The past few years have brought about a fundamental change in our understanding and definition of the RNA world and its role in the functional and regulatory architecture of the cell. The discovery of small RNAs that regulate many aspects of differentiation and development have joined the already known non-coding RNAs that are involved in chromosome dosage compensation, imprinting, and other functions to become key players in regulating the flow of genetic information. It is also evident that there are tens or even hundreds of thousands of other non-coding RNAs that are transcribed from the mammalian genome, as well as many other yet-to-be-discovered small regulatory RNAs. In the recent symposium RNA: Networks & Imaging held in Heidelberg, the dual roles of RNA as a messenger and a regulator in the flow of genetic information were discussed and new molecular genetic and imaging methods to study RNA presented.

Figure 1

Regulatory ‘feedback' and ‘feed-forward' networks involving ncRNAs. ncRNAs are involved in the regulation of gene expression at different levels including the control of chromatin structure, RNA transcription and processing, mRNA stability and translational activity, and self-regulation (adapted from Mattick, 2003).

Figure 2

Schematics illustrating two strategies to map genetic interactions based on RNAi.

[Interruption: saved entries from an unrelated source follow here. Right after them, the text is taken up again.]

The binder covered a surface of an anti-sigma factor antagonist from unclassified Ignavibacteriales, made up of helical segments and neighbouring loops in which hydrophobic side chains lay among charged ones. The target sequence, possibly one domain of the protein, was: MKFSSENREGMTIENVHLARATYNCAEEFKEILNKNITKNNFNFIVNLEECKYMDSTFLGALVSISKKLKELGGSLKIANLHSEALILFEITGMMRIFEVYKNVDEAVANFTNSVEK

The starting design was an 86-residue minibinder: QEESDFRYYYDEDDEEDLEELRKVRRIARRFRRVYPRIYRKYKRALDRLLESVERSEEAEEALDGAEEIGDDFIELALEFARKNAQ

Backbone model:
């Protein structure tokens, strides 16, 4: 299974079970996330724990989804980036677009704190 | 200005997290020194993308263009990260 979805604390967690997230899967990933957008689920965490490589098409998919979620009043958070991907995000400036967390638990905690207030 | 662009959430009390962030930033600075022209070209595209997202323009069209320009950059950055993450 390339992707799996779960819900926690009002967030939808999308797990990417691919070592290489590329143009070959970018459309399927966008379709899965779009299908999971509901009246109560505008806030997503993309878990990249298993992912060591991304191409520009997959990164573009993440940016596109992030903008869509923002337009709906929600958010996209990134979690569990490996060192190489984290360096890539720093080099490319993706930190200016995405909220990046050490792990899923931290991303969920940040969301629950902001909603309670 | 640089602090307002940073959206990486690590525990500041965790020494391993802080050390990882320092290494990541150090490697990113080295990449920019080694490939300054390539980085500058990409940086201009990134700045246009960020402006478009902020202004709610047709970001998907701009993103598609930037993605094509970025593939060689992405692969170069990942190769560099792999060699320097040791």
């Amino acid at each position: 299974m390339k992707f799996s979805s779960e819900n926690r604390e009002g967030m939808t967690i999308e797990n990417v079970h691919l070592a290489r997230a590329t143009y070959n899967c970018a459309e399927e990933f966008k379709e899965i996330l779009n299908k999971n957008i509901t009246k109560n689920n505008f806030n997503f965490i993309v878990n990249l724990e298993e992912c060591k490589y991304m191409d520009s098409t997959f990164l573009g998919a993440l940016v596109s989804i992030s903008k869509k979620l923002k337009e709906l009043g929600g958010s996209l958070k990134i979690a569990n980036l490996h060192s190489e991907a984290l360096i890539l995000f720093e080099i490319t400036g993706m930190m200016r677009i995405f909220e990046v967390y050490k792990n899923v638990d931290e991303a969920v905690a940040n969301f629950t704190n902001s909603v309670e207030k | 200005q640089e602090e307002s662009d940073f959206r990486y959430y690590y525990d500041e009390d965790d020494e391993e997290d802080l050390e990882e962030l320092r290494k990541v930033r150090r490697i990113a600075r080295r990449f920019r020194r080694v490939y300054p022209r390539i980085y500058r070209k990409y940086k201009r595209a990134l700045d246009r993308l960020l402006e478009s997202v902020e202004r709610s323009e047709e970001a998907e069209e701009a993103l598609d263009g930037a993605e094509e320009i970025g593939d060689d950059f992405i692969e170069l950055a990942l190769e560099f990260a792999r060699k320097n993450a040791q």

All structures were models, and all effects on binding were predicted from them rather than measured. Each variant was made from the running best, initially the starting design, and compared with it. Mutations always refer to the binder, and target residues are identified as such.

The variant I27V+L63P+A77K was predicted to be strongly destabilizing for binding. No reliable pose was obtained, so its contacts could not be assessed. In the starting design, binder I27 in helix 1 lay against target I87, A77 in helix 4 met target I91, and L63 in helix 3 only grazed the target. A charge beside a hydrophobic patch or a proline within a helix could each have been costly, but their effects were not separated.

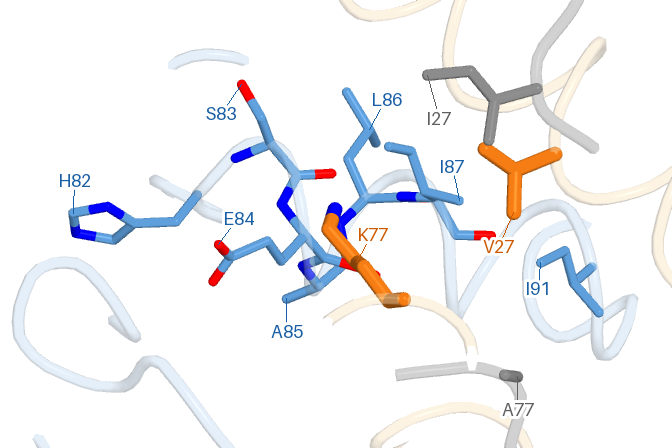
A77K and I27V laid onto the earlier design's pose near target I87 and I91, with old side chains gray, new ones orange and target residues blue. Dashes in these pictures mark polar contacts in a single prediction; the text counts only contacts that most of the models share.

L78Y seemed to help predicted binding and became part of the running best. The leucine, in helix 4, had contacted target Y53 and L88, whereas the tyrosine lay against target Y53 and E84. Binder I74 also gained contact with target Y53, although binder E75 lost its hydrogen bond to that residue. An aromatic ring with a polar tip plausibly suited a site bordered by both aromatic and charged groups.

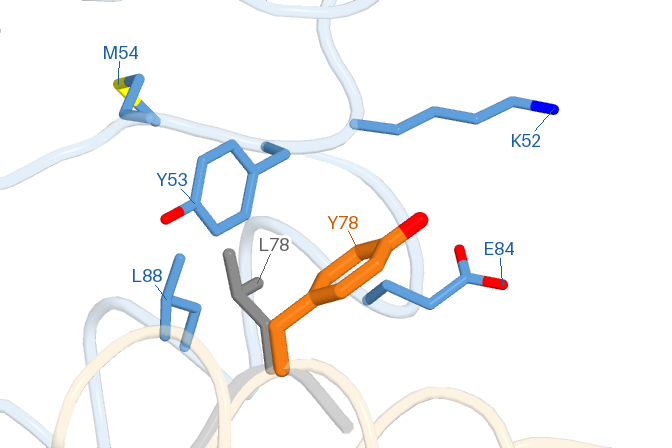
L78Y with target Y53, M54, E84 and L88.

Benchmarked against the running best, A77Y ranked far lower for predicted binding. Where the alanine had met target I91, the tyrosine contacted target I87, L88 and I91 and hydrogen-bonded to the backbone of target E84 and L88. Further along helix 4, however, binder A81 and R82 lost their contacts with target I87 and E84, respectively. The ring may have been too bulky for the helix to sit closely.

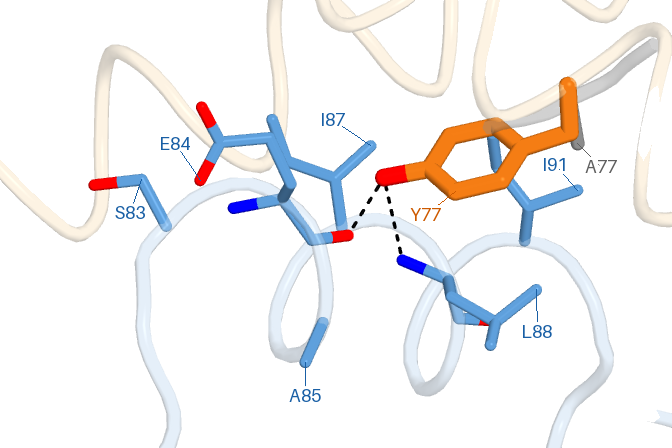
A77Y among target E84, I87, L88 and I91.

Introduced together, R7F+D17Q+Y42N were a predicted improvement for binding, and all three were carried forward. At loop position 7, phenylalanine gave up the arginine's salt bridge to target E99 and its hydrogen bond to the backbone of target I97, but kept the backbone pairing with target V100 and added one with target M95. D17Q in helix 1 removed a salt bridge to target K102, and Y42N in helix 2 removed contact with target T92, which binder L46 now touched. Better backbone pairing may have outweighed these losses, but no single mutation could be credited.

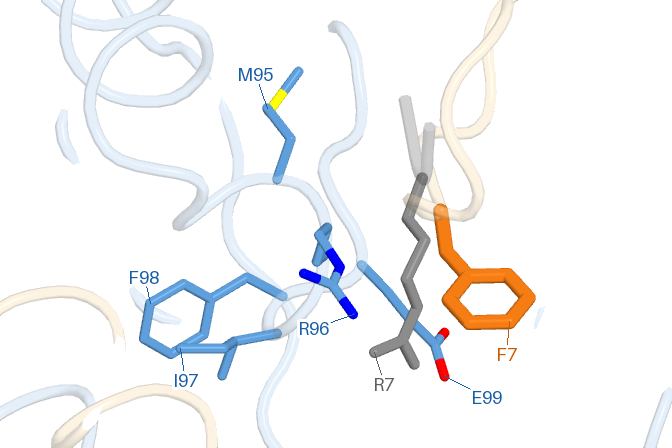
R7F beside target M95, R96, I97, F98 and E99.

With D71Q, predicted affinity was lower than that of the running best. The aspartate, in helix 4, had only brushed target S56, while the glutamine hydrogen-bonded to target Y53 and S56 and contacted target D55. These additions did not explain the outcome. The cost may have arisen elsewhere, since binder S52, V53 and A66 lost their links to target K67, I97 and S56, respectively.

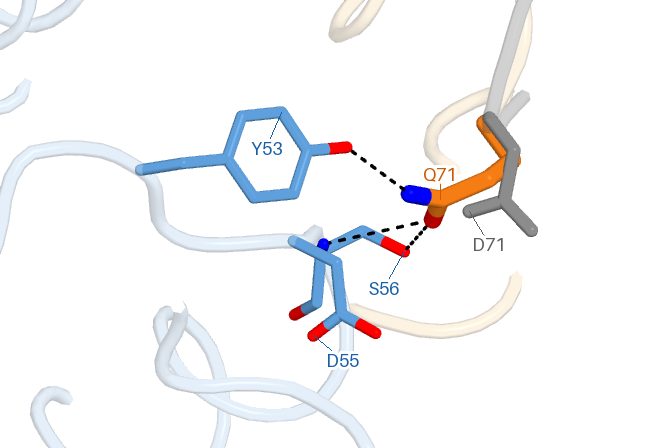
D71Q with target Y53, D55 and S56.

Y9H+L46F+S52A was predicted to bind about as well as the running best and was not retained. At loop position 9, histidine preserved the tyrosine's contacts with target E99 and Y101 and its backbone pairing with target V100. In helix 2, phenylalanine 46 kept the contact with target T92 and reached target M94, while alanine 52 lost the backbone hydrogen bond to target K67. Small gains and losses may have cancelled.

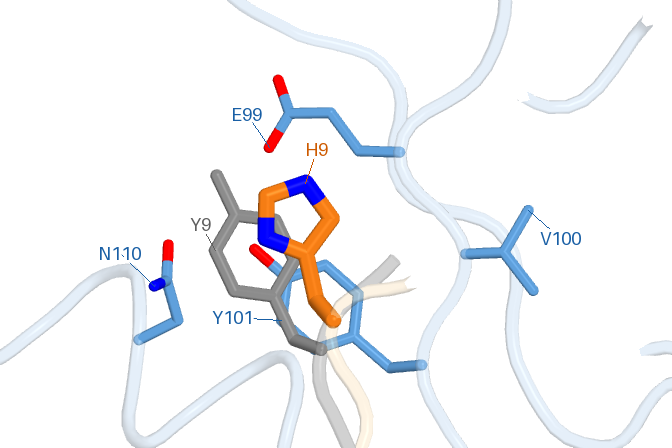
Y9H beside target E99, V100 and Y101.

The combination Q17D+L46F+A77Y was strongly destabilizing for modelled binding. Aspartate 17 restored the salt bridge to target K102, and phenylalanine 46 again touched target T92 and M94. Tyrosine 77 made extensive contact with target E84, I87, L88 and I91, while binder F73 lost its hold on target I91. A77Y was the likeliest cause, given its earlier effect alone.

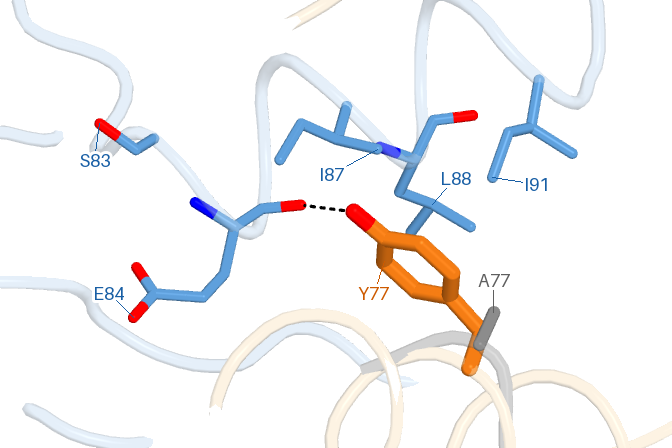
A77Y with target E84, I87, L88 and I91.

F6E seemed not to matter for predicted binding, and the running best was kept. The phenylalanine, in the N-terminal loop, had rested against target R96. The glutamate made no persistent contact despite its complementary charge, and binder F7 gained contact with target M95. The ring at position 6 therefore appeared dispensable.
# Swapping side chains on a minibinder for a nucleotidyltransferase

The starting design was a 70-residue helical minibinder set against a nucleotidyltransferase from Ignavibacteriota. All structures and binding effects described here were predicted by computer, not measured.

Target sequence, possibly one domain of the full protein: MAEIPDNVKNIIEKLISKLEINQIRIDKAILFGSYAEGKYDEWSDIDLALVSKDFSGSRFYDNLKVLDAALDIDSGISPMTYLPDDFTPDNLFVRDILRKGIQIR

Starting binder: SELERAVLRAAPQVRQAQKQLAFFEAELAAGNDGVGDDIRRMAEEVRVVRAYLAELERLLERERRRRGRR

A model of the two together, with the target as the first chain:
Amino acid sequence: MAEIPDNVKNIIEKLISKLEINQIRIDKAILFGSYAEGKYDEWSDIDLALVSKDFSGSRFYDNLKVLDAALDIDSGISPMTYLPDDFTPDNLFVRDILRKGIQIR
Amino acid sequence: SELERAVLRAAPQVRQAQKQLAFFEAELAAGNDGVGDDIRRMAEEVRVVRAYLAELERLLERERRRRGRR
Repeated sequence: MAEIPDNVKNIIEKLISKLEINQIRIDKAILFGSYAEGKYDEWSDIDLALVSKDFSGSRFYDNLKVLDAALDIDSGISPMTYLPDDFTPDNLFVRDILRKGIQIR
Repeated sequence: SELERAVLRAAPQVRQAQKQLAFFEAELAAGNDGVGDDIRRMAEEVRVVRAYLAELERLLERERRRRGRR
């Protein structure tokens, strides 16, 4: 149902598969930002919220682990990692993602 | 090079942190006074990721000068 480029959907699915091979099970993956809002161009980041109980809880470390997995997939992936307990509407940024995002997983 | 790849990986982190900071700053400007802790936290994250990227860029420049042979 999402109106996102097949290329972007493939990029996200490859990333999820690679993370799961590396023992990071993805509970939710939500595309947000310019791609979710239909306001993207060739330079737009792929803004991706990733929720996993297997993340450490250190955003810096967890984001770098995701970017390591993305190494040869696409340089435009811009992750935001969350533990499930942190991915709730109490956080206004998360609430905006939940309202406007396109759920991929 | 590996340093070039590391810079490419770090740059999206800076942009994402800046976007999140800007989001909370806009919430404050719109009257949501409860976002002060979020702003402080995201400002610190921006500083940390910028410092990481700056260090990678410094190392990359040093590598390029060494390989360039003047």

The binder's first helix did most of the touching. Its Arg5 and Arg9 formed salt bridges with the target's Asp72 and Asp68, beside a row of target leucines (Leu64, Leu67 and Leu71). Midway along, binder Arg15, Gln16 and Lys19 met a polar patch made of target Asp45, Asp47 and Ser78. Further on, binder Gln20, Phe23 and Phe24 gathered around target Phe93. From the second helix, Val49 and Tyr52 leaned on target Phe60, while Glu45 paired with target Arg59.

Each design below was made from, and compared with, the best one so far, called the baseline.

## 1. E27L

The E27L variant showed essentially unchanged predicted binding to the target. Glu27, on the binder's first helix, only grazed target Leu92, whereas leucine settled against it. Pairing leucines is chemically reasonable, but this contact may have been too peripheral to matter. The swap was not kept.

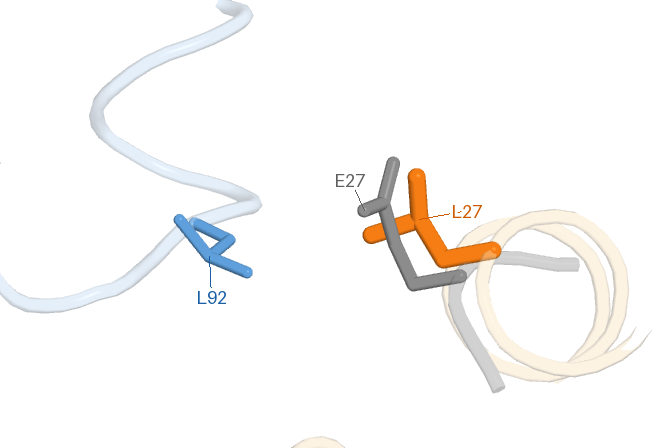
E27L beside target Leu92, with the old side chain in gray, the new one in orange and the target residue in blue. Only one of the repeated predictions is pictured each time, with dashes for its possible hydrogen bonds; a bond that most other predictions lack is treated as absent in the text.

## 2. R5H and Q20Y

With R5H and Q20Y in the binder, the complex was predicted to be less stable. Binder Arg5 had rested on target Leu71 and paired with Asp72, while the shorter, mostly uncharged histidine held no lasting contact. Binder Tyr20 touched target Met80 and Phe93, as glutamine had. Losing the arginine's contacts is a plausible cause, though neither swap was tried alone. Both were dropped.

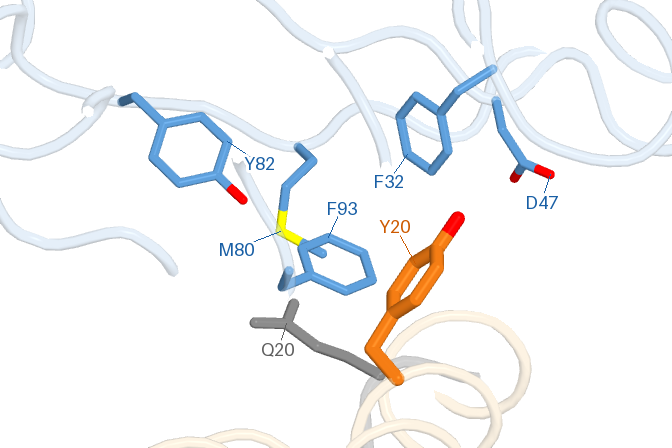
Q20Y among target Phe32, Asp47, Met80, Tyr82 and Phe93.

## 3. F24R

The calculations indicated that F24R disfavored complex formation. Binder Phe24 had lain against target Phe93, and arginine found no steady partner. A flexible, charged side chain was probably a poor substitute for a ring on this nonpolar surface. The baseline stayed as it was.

The top panel illustrates the ‘guilt-by-association' principle: if the knockdown of gene x in a wild-type background causes a specific phenotype that is different from the one caused in an already mutated (e.g. gene y) background, then these two genes (e.g. genes x and y) must genetically interact. Another strategy is based on causing a distinct phenotype by knocking down a specific gene. Additional knockdowns are then performed, which may either rescue or enhance the phenotype seen after the first genetic knockdown. Both results indicate genetic interactions between the genes that have been knocked down (bottom panel).

Figure 3

Schematics illustrating two models on RNA transcription with either a mobile or static RNA polymerase. Considering a fully mobile RNA polymerase that translocates and rotates (top panel), the nascent transcript would entwine about the template, and some mechanism would have to be found to untwine the tangle to allow the transcript to escape to the cytoplasm. The untwining problem can be eliminated if the DNA both translocates and rotates while the polymerase is essentially immobile because of its clustering in transcription factories (bottom panel).